Where the line containing "Step 8 introduces" appears in the records below, begin there and output each line verbatim through the last line.

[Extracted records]
········

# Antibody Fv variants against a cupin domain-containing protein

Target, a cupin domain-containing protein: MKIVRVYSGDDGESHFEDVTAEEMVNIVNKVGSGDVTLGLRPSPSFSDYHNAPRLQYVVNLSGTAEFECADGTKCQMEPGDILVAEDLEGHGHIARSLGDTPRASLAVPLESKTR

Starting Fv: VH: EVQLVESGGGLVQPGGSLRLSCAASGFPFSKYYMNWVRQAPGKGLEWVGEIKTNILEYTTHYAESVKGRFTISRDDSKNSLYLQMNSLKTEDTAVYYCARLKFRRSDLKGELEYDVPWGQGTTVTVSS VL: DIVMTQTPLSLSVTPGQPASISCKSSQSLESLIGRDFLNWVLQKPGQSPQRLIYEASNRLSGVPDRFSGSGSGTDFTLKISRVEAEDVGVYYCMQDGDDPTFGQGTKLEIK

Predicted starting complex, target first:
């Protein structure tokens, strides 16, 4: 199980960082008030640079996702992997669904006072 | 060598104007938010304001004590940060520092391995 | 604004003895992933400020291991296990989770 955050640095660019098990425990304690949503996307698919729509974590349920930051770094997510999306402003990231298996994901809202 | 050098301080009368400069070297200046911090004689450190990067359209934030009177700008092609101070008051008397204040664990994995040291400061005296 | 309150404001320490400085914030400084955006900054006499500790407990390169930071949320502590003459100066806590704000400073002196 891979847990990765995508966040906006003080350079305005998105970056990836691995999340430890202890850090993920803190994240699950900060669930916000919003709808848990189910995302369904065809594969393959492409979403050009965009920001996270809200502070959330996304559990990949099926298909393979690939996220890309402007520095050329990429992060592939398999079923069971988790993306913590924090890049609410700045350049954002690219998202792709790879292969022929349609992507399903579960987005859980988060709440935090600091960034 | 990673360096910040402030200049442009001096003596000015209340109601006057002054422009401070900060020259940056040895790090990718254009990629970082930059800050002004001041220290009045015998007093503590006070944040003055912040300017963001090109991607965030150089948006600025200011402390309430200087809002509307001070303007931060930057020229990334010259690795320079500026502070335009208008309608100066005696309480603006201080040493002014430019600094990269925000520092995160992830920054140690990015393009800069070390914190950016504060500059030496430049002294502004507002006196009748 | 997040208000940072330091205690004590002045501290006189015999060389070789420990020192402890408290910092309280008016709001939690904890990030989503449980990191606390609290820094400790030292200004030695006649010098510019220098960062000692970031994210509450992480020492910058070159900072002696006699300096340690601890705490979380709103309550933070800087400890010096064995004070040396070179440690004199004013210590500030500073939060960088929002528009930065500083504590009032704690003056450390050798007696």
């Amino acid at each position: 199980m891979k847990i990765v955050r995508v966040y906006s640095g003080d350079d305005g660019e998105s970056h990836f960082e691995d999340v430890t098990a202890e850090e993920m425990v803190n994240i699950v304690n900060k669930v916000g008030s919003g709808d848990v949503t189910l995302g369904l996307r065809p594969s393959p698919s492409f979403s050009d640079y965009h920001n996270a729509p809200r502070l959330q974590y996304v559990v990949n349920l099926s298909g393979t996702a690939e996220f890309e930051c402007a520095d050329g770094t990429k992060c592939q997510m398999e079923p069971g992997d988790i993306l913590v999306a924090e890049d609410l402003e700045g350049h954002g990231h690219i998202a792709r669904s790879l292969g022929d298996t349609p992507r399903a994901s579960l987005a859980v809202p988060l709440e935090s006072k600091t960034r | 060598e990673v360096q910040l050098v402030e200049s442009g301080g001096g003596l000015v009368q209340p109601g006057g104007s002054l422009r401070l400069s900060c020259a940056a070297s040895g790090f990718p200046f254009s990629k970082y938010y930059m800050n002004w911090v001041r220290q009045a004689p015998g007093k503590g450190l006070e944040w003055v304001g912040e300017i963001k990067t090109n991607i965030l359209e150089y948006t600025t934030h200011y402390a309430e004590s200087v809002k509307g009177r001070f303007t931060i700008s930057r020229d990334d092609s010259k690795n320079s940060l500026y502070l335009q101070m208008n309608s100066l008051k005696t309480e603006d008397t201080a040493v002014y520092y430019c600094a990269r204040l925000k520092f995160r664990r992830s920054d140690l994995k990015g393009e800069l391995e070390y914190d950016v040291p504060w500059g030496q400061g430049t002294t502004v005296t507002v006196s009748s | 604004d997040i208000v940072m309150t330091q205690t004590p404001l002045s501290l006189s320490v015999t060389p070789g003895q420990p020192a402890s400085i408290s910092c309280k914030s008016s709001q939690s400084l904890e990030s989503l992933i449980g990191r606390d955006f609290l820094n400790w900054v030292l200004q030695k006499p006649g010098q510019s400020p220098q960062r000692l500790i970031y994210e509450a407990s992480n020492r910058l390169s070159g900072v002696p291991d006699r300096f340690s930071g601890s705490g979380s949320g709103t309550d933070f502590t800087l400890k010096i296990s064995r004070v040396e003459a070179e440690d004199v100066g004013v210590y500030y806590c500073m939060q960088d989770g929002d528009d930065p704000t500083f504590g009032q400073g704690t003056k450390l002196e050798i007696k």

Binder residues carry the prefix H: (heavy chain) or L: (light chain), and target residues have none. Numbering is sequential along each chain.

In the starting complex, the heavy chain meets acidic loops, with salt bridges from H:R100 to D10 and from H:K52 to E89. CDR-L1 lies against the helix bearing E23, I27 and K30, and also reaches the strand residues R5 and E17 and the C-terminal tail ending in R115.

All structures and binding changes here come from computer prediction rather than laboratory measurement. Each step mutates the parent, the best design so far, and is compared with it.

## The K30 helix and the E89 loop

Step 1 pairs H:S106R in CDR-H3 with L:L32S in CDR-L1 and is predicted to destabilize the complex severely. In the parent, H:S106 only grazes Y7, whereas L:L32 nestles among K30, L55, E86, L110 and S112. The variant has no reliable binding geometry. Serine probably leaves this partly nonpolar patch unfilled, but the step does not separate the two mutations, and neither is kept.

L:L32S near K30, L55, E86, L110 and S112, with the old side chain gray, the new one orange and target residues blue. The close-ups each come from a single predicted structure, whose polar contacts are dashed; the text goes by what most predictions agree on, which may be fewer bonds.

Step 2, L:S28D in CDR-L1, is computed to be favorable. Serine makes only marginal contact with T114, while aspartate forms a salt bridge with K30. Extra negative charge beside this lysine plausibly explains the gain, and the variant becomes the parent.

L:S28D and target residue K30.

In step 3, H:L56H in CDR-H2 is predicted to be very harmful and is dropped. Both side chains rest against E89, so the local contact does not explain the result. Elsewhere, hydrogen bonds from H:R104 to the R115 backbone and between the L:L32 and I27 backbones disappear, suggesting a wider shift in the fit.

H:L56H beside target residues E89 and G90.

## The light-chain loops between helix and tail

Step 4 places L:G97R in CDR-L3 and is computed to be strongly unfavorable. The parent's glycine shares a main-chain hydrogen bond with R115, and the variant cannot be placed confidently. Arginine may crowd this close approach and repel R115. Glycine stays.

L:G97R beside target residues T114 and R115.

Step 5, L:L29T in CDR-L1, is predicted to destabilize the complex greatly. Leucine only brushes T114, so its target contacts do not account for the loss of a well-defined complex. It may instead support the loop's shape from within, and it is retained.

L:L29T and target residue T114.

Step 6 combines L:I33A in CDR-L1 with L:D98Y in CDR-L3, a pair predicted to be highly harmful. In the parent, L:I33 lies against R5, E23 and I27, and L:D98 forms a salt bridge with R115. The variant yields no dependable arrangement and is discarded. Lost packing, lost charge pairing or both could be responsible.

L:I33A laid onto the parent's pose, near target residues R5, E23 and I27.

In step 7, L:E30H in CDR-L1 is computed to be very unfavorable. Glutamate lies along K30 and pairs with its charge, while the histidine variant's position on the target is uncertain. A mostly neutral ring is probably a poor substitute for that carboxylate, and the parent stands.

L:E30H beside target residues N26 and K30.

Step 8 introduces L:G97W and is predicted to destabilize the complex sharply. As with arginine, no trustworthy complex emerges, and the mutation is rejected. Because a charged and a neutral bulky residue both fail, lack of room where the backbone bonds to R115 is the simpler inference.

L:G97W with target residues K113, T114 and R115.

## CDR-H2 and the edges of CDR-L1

········

_Answer to this task:_
Step 8 introduces L:G97W and is predicted to destabilize the complex sharply. As with arginine, no trustworthy complex emerges, and the mutation is rejected. Because a charged and a neutral bulky residue both fail, lack of room where the backbone bonds to R115 is the simpler inference.

L:G97W with target residues K113, T114 and R115.

## CDR-H2 and the edges of CDR-L1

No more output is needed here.